“他是兰堂先生的枷锁,而且很好用。”

“确实如此,非常好用。”森鸥外抚摸着身边爱丽丝的脑袋,笑着开口:“比如杀死我。”

太宰治抬起头,目光森然地看着森鸥外。

“我猜错了吗?魏尔伦君会偏离我们最初的计划,将我列为首位暗杀目标,这难道不是太宰君的功劳?”森鸥外仿佛完全感觉不到太宰治冰冷的眼神,自顾自的说着:“太宰君还真是记仇啊,时间已经过去九个月,依旧不忘记将龙头战争末尾的仇恨还给我。”

太宰治淡淡道:“现在可是法治社会,森先生,还请不要乱说。”

“但我们可是整个关东最大的暴力集团,身为代理首领,我的推断不需要证据。”

“……”

“不要用这样的表情看我啊,我没有生气,更不会做出什么不理智的行为,这不符合我的‘最优解’。现在,你消了气,还全心全意的准备将名震欧洲的‘暗杀王’诱进港口afia,我更没有生气的理由。”
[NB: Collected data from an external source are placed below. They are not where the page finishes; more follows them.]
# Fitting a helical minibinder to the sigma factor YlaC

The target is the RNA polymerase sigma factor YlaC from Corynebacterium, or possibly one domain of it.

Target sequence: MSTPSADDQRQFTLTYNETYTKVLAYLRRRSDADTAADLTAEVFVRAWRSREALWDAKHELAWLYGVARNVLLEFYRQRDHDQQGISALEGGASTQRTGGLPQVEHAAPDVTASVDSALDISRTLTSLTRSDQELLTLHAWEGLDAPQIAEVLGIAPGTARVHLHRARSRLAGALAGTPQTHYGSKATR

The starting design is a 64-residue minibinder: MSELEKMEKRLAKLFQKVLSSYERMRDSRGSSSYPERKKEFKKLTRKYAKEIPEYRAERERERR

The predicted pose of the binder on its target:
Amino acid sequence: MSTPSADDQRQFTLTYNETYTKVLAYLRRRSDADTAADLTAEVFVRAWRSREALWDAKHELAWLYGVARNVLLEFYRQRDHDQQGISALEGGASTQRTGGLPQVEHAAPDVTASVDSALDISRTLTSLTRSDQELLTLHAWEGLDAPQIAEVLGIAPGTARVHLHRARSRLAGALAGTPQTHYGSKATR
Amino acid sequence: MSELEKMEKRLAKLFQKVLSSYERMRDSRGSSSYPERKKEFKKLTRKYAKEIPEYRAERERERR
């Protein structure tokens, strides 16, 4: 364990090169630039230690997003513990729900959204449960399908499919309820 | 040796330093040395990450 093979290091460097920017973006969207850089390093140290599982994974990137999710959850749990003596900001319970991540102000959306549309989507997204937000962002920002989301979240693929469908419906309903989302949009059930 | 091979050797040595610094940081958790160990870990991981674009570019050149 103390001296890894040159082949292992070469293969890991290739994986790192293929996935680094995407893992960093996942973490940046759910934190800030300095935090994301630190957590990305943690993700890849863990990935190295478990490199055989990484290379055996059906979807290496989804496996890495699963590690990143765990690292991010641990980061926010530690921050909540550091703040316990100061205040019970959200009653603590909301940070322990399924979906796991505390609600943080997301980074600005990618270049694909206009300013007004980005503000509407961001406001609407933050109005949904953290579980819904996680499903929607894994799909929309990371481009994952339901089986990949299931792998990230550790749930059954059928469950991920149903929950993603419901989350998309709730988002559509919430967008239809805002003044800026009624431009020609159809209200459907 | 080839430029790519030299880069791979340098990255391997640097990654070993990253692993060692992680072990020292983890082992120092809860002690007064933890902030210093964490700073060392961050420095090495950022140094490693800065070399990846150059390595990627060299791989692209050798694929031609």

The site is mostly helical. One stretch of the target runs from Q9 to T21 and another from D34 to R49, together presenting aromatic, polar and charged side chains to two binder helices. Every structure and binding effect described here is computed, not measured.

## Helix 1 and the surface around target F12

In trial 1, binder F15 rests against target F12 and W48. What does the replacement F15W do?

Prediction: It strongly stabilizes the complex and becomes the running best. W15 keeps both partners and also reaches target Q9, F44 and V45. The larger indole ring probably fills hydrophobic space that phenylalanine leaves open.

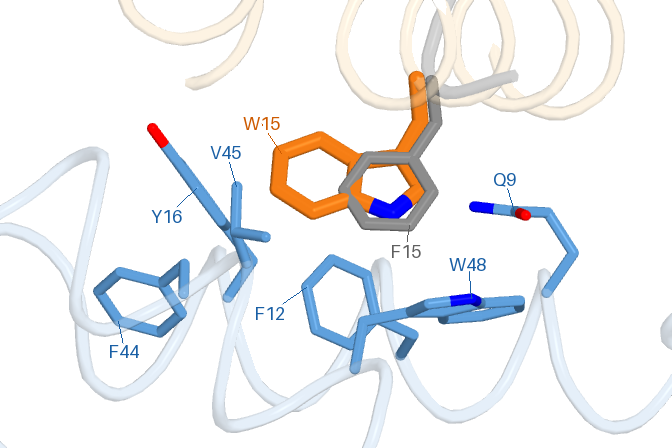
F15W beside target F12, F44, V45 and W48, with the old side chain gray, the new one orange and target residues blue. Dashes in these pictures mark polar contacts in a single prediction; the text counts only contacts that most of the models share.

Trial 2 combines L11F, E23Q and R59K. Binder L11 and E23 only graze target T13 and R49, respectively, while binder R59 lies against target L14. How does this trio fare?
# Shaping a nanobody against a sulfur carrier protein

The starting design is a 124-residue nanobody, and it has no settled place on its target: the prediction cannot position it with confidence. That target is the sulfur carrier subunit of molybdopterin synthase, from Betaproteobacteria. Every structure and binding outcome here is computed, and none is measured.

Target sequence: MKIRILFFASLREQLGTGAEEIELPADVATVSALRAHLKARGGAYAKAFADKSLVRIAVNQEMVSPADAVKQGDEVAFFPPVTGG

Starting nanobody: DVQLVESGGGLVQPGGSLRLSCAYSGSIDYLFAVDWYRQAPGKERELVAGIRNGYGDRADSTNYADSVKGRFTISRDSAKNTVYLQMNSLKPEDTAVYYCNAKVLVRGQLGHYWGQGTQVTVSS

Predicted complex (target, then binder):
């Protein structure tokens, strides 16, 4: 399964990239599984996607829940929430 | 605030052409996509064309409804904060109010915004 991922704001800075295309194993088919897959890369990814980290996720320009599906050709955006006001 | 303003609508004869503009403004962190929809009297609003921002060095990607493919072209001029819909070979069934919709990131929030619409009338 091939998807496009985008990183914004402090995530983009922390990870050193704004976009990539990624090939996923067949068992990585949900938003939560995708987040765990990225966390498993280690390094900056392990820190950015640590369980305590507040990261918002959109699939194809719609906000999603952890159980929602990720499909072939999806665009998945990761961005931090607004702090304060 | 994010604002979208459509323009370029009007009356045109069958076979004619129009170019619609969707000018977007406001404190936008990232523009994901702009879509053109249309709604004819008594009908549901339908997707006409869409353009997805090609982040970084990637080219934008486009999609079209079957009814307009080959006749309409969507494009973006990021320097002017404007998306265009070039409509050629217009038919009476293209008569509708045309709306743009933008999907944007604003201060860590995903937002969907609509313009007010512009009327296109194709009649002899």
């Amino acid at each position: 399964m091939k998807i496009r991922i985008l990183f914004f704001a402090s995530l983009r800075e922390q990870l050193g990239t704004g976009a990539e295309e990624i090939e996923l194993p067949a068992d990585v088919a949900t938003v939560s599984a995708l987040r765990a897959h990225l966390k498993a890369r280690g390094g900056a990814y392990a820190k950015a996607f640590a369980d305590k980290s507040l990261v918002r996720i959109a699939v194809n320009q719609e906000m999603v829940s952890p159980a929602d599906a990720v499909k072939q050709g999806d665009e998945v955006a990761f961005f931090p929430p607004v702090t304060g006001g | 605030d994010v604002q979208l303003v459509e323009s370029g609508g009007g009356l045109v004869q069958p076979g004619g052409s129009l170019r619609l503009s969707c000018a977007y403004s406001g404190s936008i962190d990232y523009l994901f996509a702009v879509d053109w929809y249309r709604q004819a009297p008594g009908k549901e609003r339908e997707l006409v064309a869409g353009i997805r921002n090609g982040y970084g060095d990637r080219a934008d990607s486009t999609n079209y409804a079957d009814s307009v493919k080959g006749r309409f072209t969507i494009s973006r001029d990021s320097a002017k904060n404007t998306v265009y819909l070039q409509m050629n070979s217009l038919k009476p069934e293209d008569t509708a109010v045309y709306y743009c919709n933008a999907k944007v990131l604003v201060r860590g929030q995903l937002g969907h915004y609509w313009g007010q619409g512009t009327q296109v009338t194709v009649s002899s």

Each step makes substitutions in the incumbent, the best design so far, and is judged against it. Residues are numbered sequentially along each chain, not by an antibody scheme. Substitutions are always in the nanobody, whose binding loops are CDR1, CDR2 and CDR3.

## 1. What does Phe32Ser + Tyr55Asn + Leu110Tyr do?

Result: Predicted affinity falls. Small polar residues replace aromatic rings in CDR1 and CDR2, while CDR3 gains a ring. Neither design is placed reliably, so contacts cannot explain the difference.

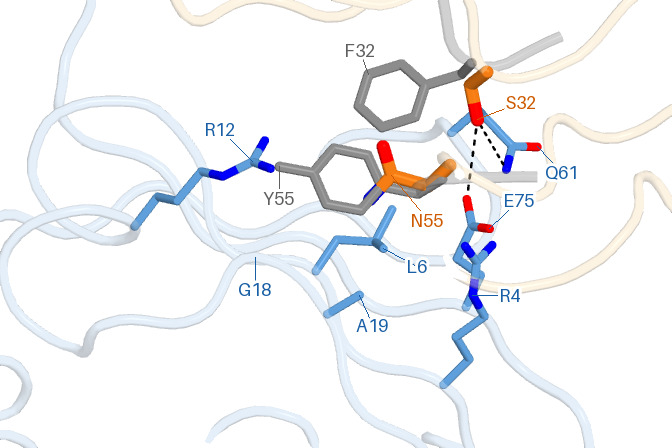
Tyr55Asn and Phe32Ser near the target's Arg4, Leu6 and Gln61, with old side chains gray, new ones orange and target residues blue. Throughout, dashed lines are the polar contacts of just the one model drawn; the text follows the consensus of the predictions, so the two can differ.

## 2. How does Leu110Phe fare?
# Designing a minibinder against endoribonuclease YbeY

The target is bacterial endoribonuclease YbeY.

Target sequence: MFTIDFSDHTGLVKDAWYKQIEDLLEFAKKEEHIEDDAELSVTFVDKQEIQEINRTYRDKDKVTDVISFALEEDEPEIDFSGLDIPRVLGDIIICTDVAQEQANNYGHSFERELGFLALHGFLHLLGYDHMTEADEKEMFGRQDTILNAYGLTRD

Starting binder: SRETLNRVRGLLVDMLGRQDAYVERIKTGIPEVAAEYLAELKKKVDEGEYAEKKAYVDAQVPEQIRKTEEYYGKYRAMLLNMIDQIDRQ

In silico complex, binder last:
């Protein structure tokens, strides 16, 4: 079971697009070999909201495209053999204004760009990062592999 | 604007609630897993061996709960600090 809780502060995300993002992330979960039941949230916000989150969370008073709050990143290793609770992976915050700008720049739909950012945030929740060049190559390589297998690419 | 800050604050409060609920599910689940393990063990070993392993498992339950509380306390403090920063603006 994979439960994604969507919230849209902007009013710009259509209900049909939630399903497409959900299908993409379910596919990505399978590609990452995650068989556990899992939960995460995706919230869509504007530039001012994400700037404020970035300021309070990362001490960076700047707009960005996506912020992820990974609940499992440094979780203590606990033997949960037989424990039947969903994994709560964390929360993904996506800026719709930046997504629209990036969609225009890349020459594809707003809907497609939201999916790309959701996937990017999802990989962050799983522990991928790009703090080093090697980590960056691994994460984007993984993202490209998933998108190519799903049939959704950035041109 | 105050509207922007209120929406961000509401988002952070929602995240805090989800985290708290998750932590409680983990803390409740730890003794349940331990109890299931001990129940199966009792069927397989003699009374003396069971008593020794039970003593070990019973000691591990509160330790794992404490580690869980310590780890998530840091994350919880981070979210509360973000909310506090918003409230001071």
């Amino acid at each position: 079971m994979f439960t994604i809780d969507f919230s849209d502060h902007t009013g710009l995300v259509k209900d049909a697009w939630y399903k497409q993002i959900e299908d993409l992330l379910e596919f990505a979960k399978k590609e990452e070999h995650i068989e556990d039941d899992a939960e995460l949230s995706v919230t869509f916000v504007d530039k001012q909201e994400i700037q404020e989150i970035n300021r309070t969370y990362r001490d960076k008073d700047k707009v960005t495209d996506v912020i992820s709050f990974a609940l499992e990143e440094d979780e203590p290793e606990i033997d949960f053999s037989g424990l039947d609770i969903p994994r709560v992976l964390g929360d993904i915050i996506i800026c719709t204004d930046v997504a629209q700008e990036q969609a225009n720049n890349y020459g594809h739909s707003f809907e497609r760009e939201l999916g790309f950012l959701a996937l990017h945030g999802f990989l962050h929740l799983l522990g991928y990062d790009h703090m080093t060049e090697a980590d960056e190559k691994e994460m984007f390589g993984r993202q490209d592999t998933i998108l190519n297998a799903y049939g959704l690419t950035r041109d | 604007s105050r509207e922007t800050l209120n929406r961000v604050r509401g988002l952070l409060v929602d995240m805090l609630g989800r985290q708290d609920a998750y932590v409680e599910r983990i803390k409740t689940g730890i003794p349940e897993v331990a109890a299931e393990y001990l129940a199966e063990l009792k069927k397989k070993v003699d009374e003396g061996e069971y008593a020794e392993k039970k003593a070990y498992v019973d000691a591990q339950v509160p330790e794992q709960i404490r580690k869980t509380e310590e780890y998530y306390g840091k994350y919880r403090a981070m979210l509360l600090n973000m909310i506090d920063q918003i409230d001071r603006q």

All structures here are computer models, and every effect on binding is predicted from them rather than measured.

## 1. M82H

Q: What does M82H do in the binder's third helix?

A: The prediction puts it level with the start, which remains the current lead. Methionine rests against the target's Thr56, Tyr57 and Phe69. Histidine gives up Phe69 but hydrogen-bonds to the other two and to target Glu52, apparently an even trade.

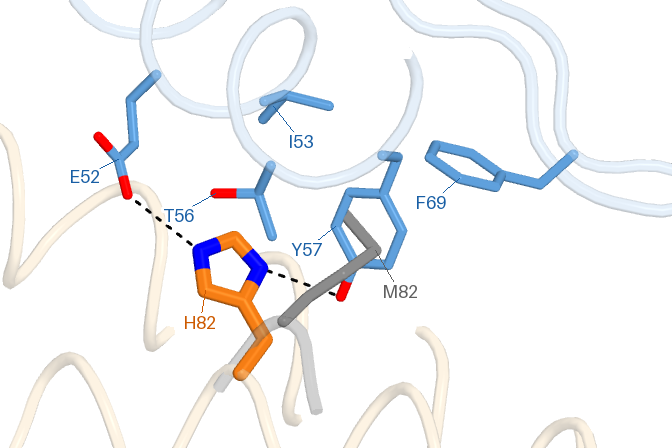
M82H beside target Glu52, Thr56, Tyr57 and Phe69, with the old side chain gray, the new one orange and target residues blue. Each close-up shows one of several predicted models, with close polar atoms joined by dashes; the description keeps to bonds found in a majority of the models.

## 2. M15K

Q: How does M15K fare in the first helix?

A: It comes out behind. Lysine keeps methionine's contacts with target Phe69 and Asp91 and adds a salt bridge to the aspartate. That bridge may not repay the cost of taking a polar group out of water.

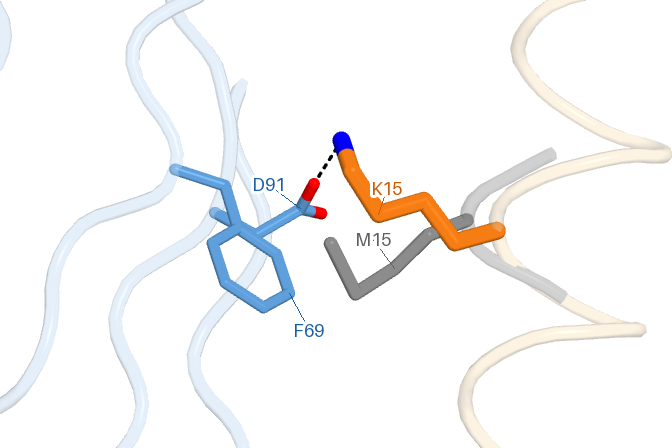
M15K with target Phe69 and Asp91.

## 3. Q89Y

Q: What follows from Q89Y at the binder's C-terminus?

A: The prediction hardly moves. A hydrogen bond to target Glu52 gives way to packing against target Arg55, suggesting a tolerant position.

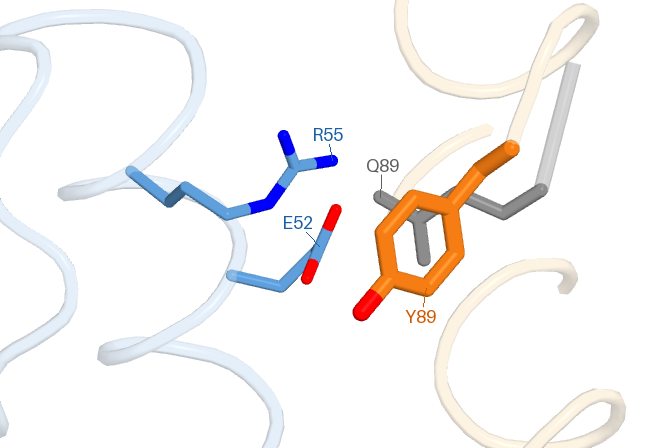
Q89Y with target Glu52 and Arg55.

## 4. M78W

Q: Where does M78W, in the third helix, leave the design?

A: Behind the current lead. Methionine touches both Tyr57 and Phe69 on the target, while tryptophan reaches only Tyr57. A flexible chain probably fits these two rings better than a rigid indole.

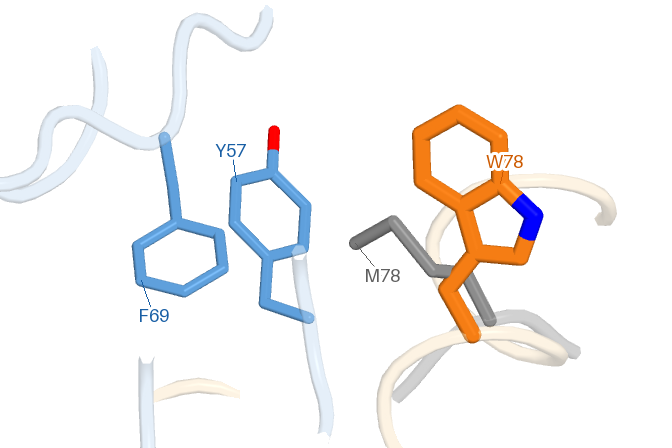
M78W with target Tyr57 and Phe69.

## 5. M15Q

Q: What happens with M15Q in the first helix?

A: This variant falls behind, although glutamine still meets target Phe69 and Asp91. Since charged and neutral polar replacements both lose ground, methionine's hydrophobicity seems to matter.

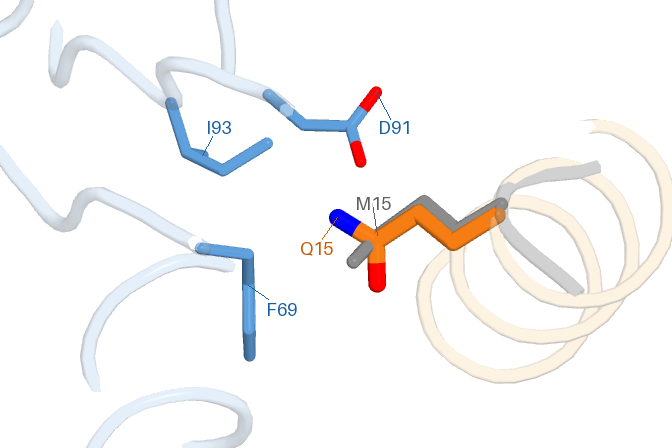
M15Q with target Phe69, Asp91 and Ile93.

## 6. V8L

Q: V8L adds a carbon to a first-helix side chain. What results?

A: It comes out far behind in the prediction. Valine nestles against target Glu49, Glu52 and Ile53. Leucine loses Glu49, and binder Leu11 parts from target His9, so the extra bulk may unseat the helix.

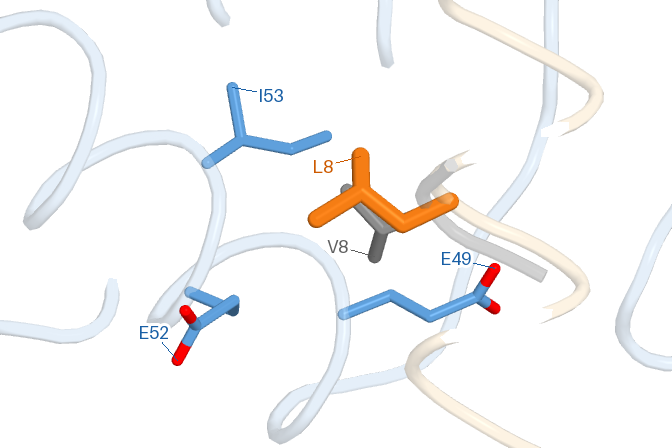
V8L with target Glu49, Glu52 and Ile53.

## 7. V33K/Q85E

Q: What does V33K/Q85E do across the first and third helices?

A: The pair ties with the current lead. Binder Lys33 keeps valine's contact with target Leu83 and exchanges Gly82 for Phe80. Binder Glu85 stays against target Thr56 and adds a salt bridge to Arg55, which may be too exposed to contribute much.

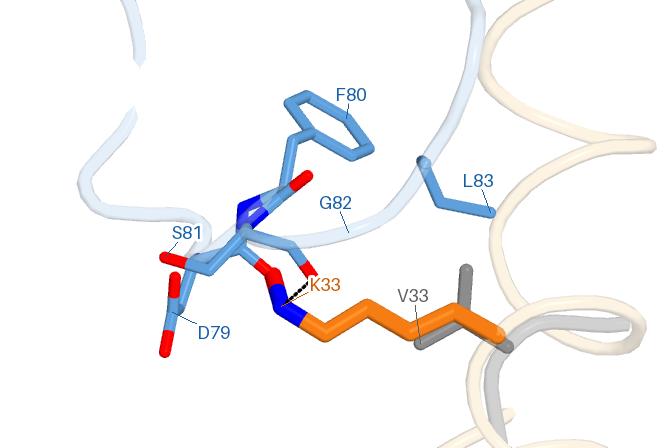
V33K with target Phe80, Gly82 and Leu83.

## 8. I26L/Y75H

“如果让我感受到无限接近死亡的痛苦就能得到这么多的话,我自愿无数次的重复这一过程,想必武装侦探社的晶子一定很乐意帮你这个忙,就算让我精神崩溃也无妨。”

顿了顿,男人继续道。

“……太宰君,你太聪明了。三年前我还能猜透你的内心,看破你的计划,可是从去年开始,我就很难分析出你的行为。所以直到此时此刻,我依旧没能弄清你的真正目的。”

森鸥外停止了抚摸爱丽丝长发的手,他转过头,用带着杀意的目光看向自己的弟子。